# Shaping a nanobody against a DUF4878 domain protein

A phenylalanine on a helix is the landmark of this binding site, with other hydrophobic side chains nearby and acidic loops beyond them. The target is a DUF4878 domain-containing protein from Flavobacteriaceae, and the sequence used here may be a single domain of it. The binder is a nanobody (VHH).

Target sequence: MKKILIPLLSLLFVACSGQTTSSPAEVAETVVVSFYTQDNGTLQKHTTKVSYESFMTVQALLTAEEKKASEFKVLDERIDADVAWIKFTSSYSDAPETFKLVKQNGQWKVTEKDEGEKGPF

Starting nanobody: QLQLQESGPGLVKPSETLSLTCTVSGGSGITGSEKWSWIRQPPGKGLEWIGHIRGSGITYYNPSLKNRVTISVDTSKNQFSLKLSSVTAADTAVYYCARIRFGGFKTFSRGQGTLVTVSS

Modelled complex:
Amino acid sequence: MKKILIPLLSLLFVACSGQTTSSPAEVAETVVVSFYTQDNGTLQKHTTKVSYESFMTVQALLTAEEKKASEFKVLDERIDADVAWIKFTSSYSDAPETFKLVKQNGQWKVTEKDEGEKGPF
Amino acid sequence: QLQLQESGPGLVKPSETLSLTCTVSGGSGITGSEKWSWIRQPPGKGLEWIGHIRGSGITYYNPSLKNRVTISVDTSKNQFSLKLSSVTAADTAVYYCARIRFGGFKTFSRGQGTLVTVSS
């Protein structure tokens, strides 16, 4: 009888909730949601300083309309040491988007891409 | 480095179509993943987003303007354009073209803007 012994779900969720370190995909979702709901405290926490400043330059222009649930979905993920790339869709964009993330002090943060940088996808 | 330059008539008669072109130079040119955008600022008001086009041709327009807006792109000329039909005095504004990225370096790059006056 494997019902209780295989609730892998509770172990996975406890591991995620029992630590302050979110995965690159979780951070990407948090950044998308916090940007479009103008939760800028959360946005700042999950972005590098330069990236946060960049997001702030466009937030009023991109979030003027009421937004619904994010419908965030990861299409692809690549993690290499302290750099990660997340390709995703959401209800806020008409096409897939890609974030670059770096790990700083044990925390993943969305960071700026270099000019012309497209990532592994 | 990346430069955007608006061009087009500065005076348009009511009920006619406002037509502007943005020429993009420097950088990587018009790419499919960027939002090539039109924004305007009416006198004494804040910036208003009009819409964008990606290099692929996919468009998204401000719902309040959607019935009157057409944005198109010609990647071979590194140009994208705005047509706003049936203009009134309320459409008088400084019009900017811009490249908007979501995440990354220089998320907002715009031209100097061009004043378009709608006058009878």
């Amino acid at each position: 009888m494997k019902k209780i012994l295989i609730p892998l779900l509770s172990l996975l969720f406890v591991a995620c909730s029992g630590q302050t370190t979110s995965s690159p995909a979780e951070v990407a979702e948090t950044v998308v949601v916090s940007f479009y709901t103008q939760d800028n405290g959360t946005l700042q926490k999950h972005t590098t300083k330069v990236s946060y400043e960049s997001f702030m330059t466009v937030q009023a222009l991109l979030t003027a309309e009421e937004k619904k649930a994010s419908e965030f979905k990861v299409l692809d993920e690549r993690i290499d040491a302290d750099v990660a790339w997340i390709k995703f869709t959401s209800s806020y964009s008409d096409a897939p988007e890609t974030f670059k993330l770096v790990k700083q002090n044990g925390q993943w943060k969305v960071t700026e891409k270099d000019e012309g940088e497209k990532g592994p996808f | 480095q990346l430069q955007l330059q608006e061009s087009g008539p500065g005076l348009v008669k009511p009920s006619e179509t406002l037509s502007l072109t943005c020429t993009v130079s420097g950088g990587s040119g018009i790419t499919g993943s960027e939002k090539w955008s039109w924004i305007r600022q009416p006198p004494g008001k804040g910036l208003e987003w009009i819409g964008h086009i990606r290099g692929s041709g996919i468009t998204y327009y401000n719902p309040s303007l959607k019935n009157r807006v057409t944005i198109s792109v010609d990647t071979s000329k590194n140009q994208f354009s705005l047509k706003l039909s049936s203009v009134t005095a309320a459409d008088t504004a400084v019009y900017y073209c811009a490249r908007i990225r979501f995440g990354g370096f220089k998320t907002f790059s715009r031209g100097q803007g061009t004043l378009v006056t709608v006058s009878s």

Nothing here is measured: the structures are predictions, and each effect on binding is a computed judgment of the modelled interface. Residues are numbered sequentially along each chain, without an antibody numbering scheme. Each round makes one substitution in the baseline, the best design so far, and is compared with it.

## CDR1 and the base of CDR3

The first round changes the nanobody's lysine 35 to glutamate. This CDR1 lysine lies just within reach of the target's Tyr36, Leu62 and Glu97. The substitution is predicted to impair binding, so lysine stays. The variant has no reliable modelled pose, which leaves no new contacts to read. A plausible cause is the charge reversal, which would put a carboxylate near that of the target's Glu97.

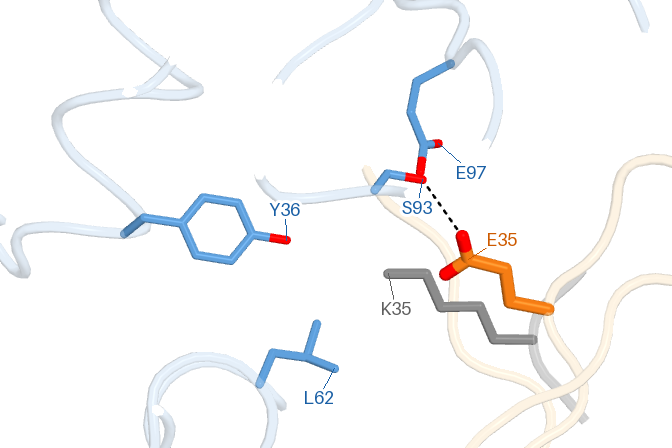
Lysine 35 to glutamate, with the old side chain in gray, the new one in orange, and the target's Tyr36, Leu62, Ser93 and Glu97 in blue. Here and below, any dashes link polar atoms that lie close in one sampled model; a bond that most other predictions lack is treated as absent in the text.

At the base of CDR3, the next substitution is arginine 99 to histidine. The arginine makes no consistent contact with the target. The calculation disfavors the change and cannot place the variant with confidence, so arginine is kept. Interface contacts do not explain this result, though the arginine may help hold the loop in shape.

-=-=-

Work order: Could the entries above be copied out exactly, with no pictures included?

Finished exercise:
# Shaping a nanobody against a DUF4878 domain protein

A phenylalanine on a helix is the landmark of this binding site, with other hydrophobic side chains nearby and acidic loops beyond them. The target is a DUF4878 domain-containing protein from Flavobacteriaceae, and the sequence used here may be a single domain of it. The binder is a nanobody (VHH).

Target sequence: MKKILIPLLSLLFVACSGQTTSSPAEVAETVVVSFYTQDNGTLQKHTTKVSYESFMTVQALLTAEEKKASEFKVLDERIDADVAWIKFTSSYSDAPETFKLVKQNGQWKVTEKDEGEKGPF

Starting nanobody: QLQLQESGPGLVKPSETLSLTCTVSGGSGITGSEKWSWIRQPPGKGLEWIGHIRGSGITYYNPSLKNRVTISVDTSKNQFSLKLSSVTAADTAVYYCARIRFGGFKTFSRGQGTLVTVSS

Modelled complex:
Amino acid sequence: MKKILIPLLSLLFVACSGQTTSSPAEVAETVVVSFYTQDNGTLQKHTTKVSYESFMTVQALLTAEEKKASEFKVLDERIDADVAWIKFTSSYSDAPETFKLVKQNGQWKVTEKDEGEKGPF
Amino acid sequence: QLQLQESGPGLVKPSETLSLTCTVSGGSGITGSEKWSWIRQPPGKGLEWIGHIRGSGITYYNPSLKNRVTISVDTSKNQFSLKLSSVTAADTAVYYCARIRFGGFKTFSRGQGTLVTVSS
């Protein structure tokens, strides 16, 4: 009888909730949601300083309309040491988007891409 | 480095179509993943987003303007354009073209803007 012994779900969720370190995909979702709901405290926490400043330059222009649930979905993920790339869709964009993330002090943060940088996808 | 330059008539008669072109130079040119955008600022008001086009041709327009807006792109000329039909005095504004990225370096790059006056 494997019902209780295989609730892998509770172990996975406890591991995620029992630590302050979110995965690159979780951070990407948090950044998308916090940007479009103008939760800028959360946005700042999950972005590098330069990236946060960049997001702030466009937030009023991109979030003027009421937004619904994010419908965030990861299409692809690549993690290499302290750099990660997340390709995703959401209800806020008409096409897939890609974030670059770096790990700083044990925390993943969305960071700026270099000019012309497209990532592994 | 990346430069955007608006061009087009500065005076348009009511009920006619406002037509502007943005020429993009420097950088990587018009790419499919960027939002090539039109924004305007009416006198004494804040910036208003009009819409964008990606290099692929996919468009998204401000719902309040959607019935009157057409944005198109010609990647071979590194140009994208705005047509706003049936203009009134309320459409008088400084019009900017811009490249908007979501995440990354220089998320907002715009031209100097061009004043378009709608006058009878």
């Amino acid at each position: 009888m494997k019902k209780i012994l295989i609730p892998l779900l509770s172990l996975l969720f406890v591991a995620c909730s029992g630590q302050t370190t979110s995965s690159p995909a979780e951070v990407a979702e948090t950044v998308v949601v916090s940007f479009y709901t103008q939760d800028n405290g959360t946005l700042q926490k999950h972005t590098t300083k330069v990236s946060y400043e960049s997001f702030m330059t466009v937030q009023a222009l991109l979030t003027a309309e009421e937004k619904k649930a994010s419908e965030f979905k990861v299409l692809d993920e690549r993690i290499d040491a302290d750099v990660a790339w997340i390709k995703f869709t959401s209800s806020y964009s008409d096409a897939p988007e890609t974030f670059k993330l770096v790990k700083q002090n044990g925390q993943w943060k969305v960071t700026e891409k270099d000019e012309g940088e497209k990532g592994p996808f | 480095q990346l430069q955007l330059q608006e061009s087009g008539p500065g005076l348009v008669k009511p009920s006619e179509t406002l037509s502007l072109t943005c020429t993009v130079s420097g950088g990587s040119g018009i790419t499919g993943s960027e939002k090539w955008s039109w924004i305007r600022q009416p006198p004494g008001k804040g910036l208003e987003w009009i819409g964008h086009i990606r290099g692929s041709g996919i468009t998204y327009y401000n719902p309040s303007l959607k019935n009157r807006v057409t944005i198109s792109v010609d990647t071979s000329k590194n140009q994208f354009s705005l047509k706003l039909s049936s203009v009134t005095a309320a459409d008088t504004a400084v019009y900017y073209c811009a490249r908007i990225r979501f995440g990354g370096f220089k998320t907002f790059s715009r031209g100097q803007g061009t004043l378009v006056t709608v006058s009878s």

Nothing here is measured: the structures are predictions, and each effect on binding is a computed judgment of the modelled interface. Residues are numbered sequentially along each chain, without an antibody numbering scheme. Each round makes one substitution in the baseline, the best design so far, and is compared with it.

## CDR1 and the base of CDR3

The first round changes the nanobody's lysine 35 to glutamate. This CDR1 lysine lies just within reach of the target's Tyr36, Leu62 and Glu97. The substitution is predicted to impair binding, so lysine stays. The variant has no reliable modelled pose, which leaves no new contacts to read. A plausible cause is the charge reversal, which would put a carboxylate near that of the target's Glu97.

Lysine 35 to glutamate, with the old side chain in gray, the new one in orange, and the target's Tyr36, Leu62, Ser93 and Glu97 in blue. Here and below, any dashes link polar atoms that lie close in one sampled model; a bond that most other predictions lack is treated as absent in the text.

At the base of CDR3, the next substitution is arginine 99 to histidine. The arginine makes no consistent contact with the target. The calculation disfavors the change and cannot place the variant with confidence, so arginine is kept. Interface contacts do not explain this result, though the arginine may help hold the loop in shape.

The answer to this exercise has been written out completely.